Mager, T., Wood, P. G., & Bamberg, E. (2017). Optogenetic Control of Ca2+ and Voltage-Dependent Large Conductance (BK) Potassium Channels. Journal of Molecular Biology (London), 429(6), 911-921. doi:10.1016/j.jmb.2017.02.004.


Cite as: https://hdl.handle.net/21.11116/0000-0001-27AF-F
Abstract
Ca2+ concentration jumps for the activation of Ca2+-dependent ion channels or transporters can be obtained either by fast solution exchange or by the use of caged Ca2+. Here, we report on an alternate optogenetic method for the activation of Ca2+ and voltage-dependent large conductance (BK) potassium channels. This was achieved through the use of the light-gated channelrhodopsin 2 variant, CatCh(Calcium translocating Channelrhodopsin) with enhanced Ca, which produces locally [Ca2+] in the μM range on the inner side of the membrane, without significant [Ca2+] increase in the cytosol.
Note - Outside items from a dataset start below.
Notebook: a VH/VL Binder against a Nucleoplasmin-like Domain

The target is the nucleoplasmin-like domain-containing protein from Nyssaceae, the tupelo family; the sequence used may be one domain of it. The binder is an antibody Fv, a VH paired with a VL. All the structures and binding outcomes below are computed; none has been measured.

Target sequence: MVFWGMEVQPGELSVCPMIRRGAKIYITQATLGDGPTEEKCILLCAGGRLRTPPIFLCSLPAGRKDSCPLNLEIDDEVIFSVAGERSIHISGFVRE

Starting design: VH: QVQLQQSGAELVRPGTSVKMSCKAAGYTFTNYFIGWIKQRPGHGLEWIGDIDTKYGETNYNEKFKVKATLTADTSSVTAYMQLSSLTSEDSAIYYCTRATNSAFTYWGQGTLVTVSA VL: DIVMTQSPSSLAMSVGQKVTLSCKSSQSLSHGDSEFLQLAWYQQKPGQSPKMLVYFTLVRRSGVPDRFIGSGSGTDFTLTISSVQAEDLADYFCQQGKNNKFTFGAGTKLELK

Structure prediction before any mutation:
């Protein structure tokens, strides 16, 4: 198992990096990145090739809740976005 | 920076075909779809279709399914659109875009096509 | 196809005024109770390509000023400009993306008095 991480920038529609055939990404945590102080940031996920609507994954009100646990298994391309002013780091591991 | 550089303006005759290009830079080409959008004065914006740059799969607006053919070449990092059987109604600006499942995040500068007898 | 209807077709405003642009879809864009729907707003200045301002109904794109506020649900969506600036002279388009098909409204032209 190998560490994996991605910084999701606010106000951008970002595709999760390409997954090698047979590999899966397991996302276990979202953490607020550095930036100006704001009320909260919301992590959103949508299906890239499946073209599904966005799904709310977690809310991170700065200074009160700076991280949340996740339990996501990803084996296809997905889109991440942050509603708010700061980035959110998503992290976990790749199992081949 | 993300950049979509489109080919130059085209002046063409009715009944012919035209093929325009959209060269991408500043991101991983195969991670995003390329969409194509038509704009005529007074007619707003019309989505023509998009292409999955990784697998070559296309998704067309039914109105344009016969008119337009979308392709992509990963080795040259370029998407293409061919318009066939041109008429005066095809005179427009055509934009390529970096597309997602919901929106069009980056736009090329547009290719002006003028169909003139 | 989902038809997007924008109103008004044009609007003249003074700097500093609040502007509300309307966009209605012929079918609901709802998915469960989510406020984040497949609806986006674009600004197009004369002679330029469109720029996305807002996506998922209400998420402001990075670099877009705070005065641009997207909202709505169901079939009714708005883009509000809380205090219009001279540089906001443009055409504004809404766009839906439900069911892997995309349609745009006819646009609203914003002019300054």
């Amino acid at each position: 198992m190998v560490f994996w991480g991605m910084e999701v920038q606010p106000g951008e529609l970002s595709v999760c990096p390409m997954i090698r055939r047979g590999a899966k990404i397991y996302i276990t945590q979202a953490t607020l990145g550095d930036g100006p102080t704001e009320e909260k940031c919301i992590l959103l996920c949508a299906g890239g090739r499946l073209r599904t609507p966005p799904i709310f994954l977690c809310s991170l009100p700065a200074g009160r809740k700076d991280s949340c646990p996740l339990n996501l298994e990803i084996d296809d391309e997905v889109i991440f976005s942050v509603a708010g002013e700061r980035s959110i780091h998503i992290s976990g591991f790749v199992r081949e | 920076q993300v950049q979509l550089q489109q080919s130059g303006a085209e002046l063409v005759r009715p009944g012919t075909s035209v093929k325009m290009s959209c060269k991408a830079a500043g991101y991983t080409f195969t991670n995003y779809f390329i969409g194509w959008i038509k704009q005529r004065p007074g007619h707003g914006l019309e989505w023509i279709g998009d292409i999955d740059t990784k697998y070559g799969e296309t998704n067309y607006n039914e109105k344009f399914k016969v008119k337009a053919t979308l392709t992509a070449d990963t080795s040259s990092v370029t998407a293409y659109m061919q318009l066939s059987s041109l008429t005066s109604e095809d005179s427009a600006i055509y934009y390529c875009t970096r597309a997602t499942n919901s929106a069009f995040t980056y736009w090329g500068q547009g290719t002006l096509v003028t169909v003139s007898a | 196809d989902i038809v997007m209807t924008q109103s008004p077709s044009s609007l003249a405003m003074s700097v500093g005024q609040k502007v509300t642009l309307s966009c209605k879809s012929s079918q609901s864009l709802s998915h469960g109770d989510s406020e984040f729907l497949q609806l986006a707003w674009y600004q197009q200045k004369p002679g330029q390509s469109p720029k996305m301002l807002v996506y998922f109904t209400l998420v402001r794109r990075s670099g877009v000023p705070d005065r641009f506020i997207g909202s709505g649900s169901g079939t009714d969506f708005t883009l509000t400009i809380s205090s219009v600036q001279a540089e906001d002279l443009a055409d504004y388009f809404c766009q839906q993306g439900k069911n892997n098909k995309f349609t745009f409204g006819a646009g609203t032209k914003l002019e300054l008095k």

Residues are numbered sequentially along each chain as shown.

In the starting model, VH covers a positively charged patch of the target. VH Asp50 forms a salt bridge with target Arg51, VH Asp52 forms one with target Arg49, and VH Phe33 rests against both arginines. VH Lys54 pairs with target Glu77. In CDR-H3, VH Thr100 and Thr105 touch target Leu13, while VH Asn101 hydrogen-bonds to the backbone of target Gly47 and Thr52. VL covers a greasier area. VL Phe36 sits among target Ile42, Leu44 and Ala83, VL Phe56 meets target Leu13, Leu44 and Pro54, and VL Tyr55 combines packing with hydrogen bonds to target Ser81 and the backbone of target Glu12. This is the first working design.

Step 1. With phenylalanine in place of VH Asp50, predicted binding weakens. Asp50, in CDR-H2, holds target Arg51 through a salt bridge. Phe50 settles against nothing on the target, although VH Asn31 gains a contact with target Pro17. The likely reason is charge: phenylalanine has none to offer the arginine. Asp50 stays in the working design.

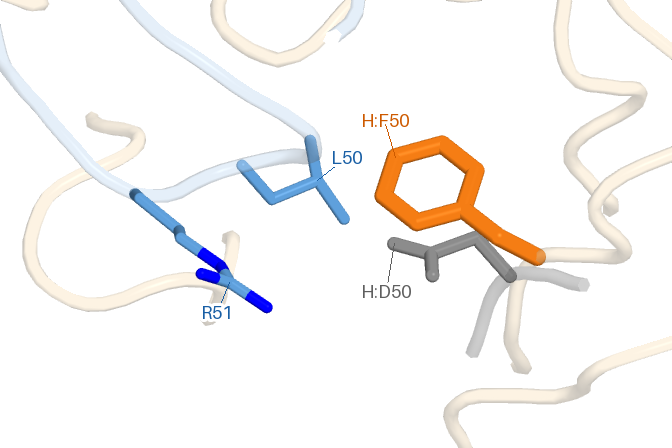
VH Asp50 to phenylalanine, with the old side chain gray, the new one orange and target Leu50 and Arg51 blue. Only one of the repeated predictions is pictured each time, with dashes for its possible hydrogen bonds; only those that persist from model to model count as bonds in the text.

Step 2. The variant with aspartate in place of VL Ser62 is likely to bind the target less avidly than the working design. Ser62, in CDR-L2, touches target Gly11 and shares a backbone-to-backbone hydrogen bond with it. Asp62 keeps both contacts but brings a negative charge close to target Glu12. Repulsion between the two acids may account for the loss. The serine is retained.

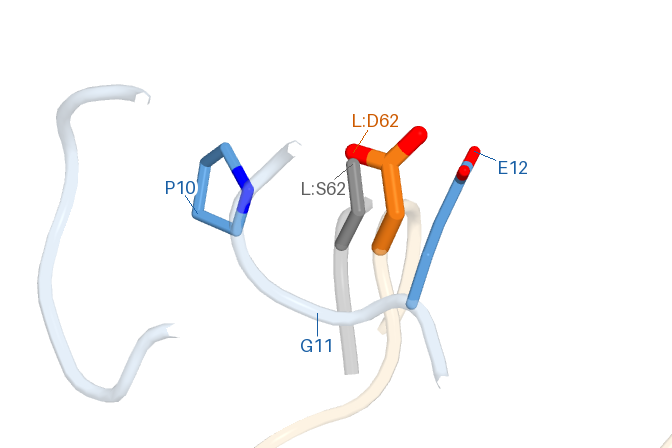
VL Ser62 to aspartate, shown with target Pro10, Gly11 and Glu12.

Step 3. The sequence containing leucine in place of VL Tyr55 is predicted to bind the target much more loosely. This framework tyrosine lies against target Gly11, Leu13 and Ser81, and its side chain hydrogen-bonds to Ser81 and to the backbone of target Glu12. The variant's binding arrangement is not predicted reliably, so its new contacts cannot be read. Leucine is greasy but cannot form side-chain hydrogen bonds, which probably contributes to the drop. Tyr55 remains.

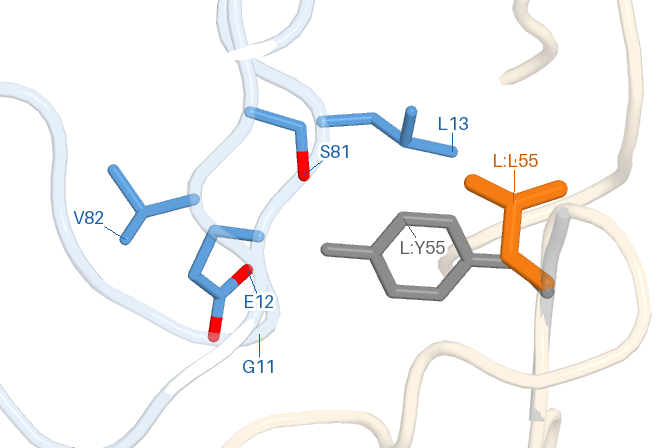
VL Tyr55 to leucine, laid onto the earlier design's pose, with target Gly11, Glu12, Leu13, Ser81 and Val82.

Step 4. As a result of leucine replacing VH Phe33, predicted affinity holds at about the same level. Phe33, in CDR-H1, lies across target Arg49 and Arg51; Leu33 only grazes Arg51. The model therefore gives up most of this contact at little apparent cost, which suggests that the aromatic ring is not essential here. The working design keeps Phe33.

BK channel subunits α and β1 were expressed together with CatCh in HEK293 cells, and voltage and Ca2+ dependence were analyzed. Light activation of endogenous BK channels under native conditions in astrocytes and glioma cells was also investigated. Additionally, BK channels were used as sensors for the calibration of the [Ca2+] on the inner surface of the cell membrane.